Placeshifting – your media everywhere

Placeshifting, the art of making your media available where you want it.
Okay, you have a computer at home with some music, some pictures and some video files. Maybe you also have connected a TV-card and a web cam. Now, how cool would it be if you could access all of this whenever you where connected to the net with a device that was able to play your media?

This has been possible for quite a while, but as much of the stuff that is possible with computers, it has been too difficult to set up. To make streaming of media out of your home happen doing advanced firewall configuration and setting up a DynDNS service was necessary.

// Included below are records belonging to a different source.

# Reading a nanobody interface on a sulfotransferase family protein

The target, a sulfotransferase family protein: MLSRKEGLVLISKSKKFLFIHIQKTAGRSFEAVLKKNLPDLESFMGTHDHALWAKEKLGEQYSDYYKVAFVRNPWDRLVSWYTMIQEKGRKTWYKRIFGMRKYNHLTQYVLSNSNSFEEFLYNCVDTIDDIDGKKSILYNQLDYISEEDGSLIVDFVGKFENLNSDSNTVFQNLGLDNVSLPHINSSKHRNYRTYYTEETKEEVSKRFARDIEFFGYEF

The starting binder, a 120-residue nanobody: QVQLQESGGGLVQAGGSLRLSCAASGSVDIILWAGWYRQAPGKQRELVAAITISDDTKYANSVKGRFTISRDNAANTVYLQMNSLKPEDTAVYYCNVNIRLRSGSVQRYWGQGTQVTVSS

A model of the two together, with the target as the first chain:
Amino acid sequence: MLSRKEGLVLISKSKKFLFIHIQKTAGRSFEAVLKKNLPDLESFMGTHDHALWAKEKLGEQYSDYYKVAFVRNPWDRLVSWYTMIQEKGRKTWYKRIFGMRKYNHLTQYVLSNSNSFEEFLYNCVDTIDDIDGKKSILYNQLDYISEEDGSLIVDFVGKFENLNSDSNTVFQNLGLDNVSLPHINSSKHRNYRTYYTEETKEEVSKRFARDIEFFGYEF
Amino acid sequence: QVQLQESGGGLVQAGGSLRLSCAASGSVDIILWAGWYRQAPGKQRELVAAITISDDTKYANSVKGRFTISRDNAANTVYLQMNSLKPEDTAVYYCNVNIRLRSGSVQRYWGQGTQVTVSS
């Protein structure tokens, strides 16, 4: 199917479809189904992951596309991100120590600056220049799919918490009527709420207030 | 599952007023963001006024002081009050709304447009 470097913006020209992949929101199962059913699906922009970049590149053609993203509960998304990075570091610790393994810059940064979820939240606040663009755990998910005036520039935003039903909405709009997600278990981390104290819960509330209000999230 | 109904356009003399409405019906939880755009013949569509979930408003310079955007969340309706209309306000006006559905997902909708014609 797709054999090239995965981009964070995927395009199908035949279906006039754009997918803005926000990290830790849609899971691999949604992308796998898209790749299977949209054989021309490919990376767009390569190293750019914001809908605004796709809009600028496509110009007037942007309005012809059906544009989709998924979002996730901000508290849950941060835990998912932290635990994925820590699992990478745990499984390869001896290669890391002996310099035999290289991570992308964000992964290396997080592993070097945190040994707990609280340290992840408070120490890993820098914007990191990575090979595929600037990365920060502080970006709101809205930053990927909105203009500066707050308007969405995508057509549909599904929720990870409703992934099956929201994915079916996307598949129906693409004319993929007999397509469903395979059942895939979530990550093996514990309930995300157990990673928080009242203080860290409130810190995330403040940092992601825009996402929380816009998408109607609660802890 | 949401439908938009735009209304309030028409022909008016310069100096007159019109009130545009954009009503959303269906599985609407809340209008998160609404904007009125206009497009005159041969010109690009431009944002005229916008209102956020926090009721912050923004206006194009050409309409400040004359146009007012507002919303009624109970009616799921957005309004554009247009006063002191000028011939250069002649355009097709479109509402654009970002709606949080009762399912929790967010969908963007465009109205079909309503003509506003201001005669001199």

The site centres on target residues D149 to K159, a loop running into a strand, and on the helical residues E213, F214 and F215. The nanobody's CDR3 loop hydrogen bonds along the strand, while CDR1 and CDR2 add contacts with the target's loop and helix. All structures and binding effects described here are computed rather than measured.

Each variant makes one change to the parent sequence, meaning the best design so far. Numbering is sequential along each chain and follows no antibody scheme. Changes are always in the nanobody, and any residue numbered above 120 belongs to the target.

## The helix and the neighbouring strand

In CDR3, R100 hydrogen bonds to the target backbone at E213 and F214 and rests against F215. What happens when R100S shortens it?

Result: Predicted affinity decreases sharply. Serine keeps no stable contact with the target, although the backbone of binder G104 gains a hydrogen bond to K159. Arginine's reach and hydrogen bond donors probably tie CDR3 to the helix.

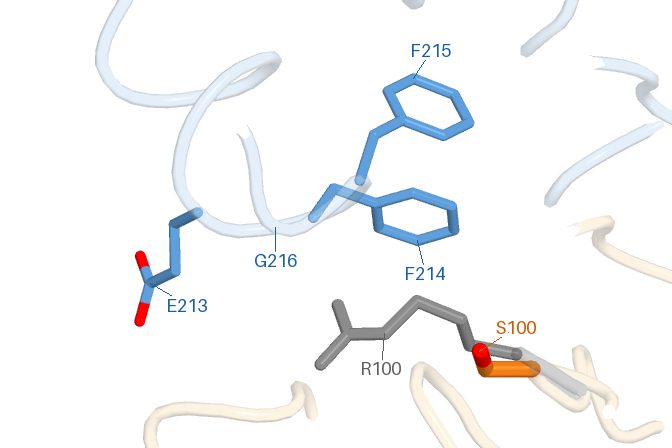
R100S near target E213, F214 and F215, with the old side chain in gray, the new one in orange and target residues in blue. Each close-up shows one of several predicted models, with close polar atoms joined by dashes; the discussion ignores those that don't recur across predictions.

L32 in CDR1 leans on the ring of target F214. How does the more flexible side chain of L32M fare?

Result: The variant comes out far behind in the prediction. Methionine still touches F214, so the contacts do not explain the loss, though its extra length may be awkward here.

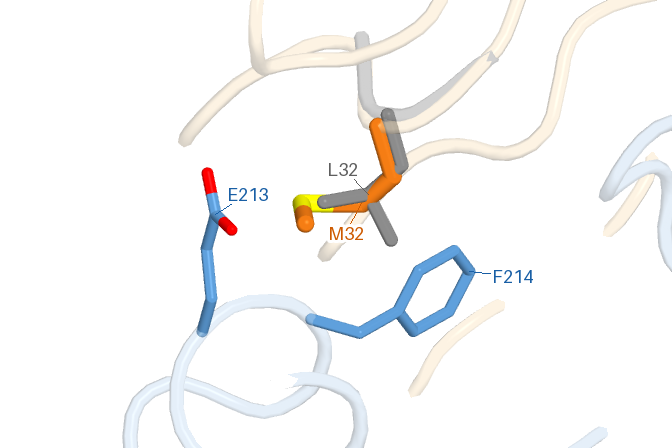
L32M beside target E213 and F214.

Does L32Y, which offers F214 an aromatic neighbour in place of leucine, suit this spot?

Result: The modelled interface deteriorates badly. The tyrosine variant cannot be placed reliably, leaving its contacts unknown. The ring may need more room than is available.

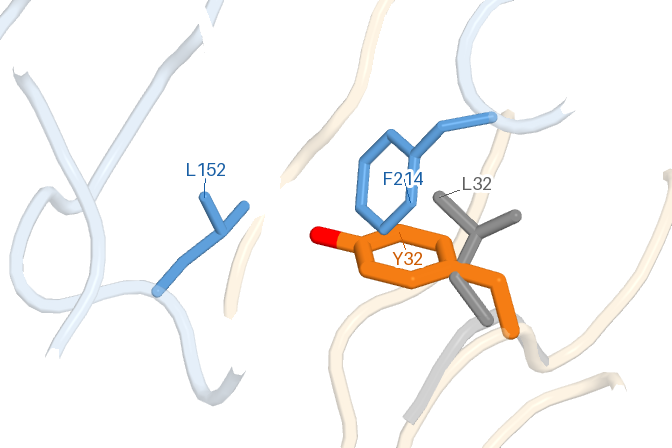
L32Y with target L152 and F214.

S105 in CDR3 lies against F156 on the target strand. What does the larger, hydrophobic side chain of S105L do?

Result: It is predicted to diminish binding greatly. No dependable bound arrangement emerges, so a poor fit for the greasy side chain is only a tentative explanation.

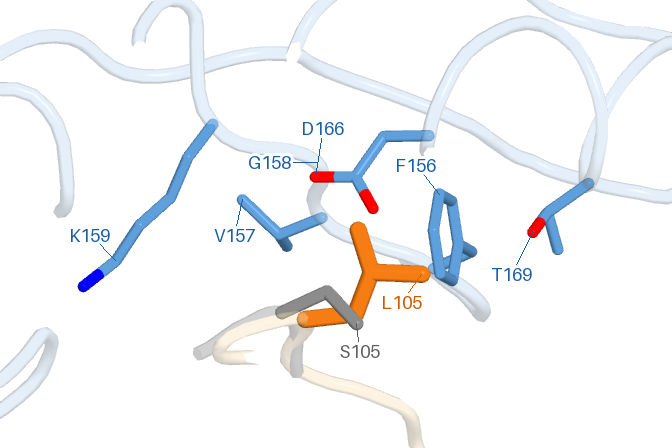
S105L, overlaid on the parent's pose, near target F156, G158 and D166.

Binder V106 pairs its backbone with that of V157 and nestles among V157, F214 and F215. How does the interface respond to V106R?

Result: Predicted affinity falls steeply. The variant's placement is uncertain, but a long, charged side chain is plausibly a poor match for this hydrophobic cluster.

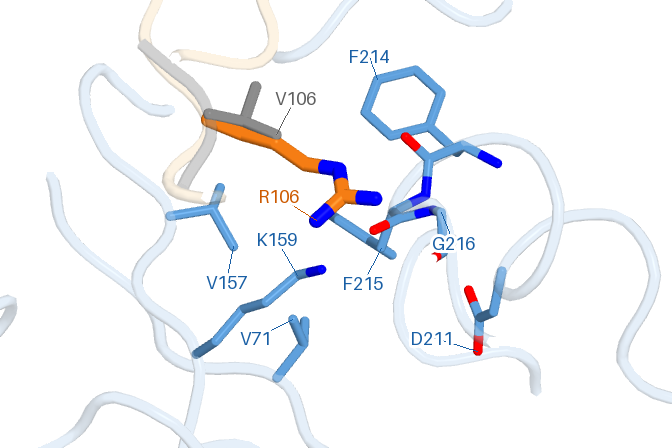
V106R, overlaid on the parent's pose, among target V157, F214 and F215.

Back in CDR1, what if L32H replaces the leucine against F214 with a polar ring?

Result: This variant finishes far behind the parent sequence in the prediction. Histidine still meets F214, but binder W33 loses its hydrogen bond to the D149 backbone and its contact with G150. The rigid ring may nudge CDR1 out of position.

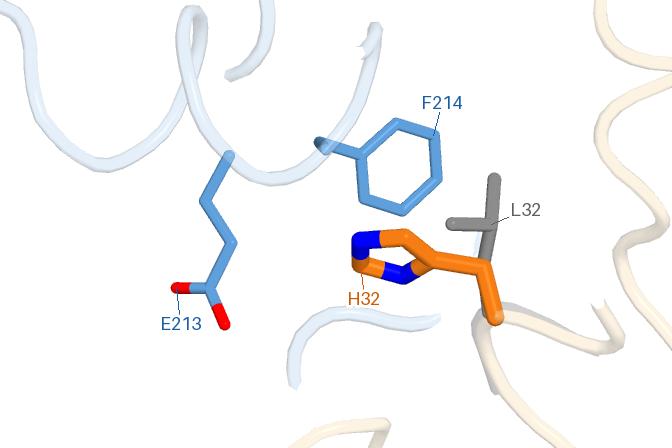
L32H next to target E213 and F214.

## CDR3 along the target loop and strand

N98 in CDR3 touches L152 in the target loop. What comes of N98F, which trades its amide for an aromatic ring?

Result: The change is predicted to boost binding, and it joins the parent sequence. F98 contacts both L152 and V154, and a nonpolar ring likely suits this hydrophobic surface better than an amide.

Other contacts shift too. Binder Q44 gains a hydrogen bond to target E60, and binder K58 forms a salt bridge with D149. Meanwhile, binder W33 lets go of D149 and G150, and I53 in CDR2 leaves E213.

Content owners – watch out!
I said was. I have written about ORB and SlimServer here before, and I am still amazed over how well ORB works. What makes it especially interesting for content producers and copyright lawyers is the fact that it makes your own media inependent of borders and regulations regarding protection of content within countries.

I have all my Norwegian television channels available no matter where I am. At the same time the content producers work hard on their business model that depends on dividing the world in regions.

MP3 is a technology that forced its way through despite the fact that it was not marketed and actually heavily worked against by the music industry. People wanted availability. Actually people was willing to sacrifice quality on behalf of availability. (While the music industry was working hard making Super Audio CD because they thought that people wanted better quality).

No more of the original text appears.